Let the initial and final velocities of the bullet be u and v respectively while penetrating the first 3cm. Then, from Newton’s equations of motion, we have,
${{v}^{2}}-{{u}^{2}}=2as$
Where, $a$ is the constant acceleration of the bullet and $s=3cm$
Also,
$v=\dfrac{u}{2}$
So,
${{\left( \dfrac{u}{2} \right)}^{2}}-{{u}^{2}}=2a\left( 3 \right)$
$\Rightarrow a=-\dfrac{3{{u}^{2}}}{24}$
$\therefore a=-\dfrac{{{u}^{2}}}{8}$ …………………………………………….. (1)
Now for finding the distance penetrated by the bullet after this, let us use the same equation of motion again. But, the initial velocity now will be $\dfrac{u}{2}$ and final velocity is zero. So,
$0-{{\left( \dfrac{u}{2} \right)}^{2}}=2ax$
Substituting (1) we get,
$-{{\left( \dfrac{u}{2} \right)}^{2}}=2\left( -\dfrac{{{u}^{2}}}{8} \right)x$
$\therefore x=1cm$
Therefore, we found that the bullet will penetrate 1cm more into the fixed target before coming to rest.
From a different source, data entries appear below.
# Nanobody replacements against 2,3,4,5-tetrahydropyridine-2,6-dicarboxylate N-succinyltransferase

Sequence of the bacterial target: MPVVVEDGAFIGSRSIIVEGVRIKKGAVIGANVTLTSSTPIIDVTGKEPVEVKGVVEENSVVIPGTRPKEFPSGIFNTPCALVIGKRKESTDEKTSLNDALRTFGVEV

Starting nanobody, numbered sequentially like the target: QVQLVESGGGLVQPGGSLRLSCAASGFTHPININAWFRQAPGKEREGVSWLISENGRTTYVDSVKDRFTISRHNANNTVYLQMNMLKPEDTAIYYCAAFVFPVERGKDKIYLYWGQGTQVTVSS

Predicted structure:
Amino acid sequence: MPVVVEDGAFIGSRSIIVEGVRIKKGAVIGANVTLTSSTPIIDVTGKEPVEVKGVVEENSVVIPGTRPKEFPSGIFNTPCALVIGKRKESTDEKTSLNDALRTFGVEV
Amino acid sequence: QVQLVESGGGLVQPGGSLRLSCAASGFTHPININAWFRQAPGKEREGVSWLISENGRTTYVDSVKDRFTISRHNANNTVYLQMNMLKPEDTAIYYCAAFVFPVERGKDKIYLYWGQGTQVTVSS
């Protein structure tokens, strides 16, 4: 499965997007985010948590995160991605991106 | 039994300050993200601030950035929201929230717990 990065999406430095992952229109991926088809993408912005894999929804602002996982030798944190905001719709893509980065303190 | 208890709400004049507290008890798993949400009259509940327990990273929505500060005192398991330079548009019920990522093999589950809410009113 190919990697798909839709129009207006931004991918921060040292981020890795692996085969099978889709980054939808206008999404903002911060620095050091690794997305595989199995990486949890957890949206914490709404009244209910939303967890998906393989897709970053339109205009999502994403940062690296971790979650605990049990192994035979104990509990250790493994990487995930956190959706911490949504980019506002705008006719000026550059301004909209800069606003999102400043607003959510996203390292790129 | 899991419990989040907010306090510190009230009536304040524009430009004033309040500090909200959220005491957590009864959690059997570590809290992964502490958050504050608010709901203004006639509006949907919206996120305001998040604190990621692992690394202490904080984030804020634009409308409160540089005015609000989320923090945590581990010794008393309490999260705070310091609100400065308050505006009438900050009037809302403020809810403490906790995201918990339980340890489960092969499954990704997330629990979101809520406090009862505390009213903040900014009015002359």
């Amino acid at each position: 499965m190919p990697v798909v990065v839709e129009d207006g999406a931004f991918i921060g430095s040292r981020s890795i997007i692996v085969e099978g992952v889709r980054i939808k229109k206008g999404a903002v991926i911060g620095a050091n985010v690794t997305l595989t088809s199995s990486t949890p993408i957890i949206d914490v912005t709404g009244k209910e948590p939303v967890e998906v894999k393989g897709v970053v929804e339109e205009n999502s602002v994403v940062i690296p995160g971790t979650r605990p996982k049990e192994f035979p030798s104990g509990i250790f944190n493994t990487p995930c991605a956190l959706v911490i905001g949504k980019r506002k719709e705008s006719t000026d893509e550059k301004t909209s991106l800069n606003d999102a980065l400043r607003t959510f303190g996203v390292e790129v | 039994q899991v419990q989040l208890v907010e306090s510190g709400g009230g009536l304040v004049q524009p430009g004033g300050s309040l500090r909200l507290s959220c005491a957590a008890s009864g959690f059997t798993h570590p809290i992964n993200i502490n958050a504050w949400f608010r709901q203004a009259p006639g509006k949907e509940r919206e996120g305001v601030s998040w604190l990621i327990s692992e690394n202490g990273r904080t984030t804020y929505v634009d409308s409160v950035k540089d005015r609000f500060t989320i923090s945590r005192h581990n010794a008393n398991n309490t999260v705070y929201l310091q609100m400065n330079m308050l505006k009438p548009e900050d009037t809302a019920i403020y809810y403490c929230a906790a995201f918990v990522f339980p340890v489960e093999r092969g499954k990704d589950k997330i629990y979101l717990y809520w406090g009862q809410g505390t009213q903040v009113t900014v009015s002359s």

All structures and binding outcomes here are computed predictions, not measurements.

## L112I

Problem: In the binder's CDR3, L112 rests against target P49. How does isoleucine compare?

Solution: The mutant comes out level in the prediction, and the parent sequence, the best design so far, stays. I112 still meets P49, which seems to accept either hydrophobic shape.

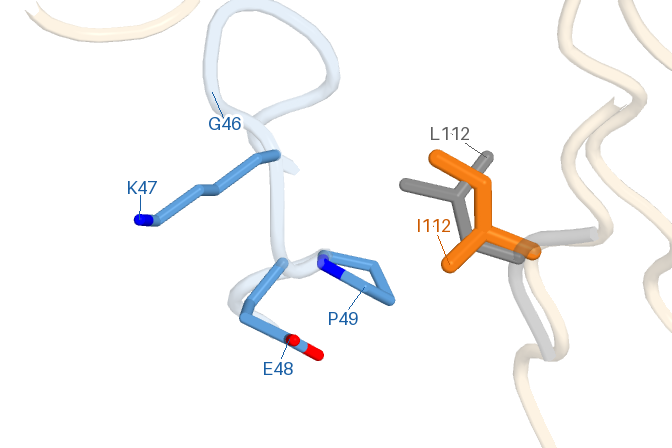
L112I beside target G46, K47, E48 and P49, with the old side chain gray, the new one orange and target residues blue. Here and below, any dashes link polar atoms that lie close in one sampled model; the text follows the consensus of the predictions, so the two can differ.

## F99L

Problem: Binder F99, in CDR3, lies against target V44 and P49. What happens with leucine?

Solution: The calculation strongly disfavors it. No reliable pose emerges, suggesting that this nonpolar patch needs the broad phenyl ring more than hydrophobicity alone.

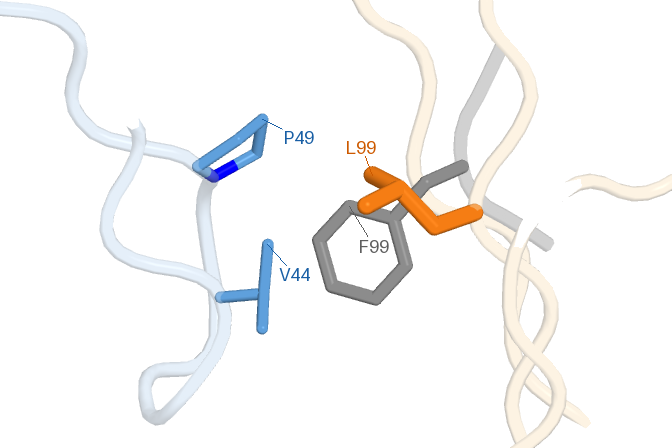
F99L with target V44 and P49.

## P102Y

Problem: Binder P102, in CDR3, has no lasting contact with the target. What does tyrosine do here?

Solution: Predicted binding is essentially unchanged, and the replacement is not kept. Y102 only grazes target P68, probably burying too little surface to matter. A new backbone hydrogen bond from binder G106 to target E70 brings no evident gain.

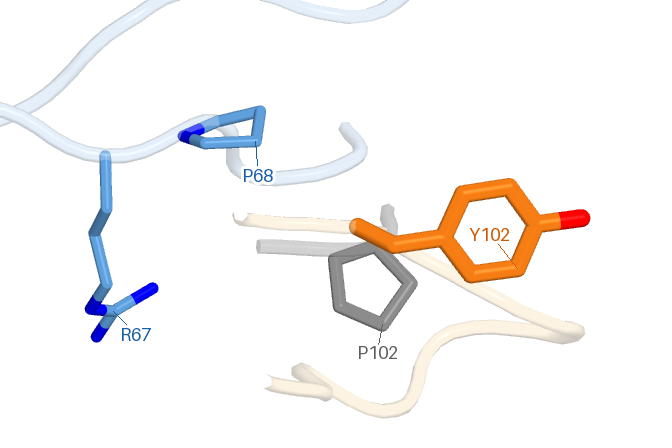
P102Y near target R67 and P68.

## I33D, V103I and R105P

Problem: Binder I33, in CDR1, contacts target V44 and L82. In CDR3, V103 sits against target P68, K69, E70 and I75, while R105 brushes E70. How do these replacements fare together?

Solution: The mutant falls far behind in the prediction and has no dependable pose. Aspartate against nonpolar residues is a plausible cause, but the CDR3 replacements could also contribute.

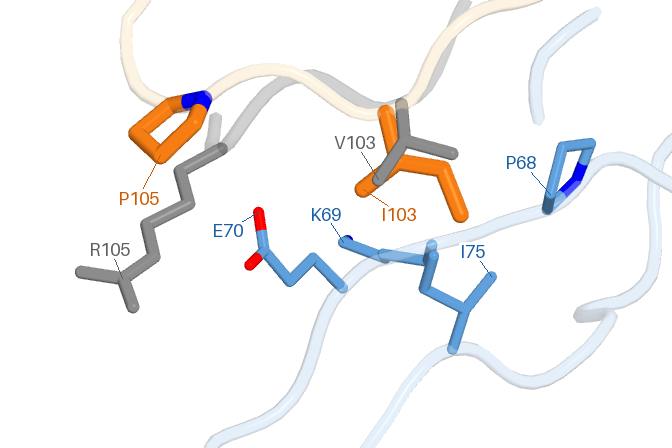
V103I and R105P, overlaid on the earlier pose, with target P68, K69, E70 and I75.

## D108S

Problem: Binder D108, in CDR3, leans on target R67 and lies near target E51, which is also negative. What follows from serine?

Hence, option C is found to be the correct answer.

Note:
We should understand that, it is the acceleration of the bullet that is being described as the resistance to motion in the question. From that sentence, it is very clear that the bullet is having constant acceleration of motion. We have assumed this condition throughout the solution.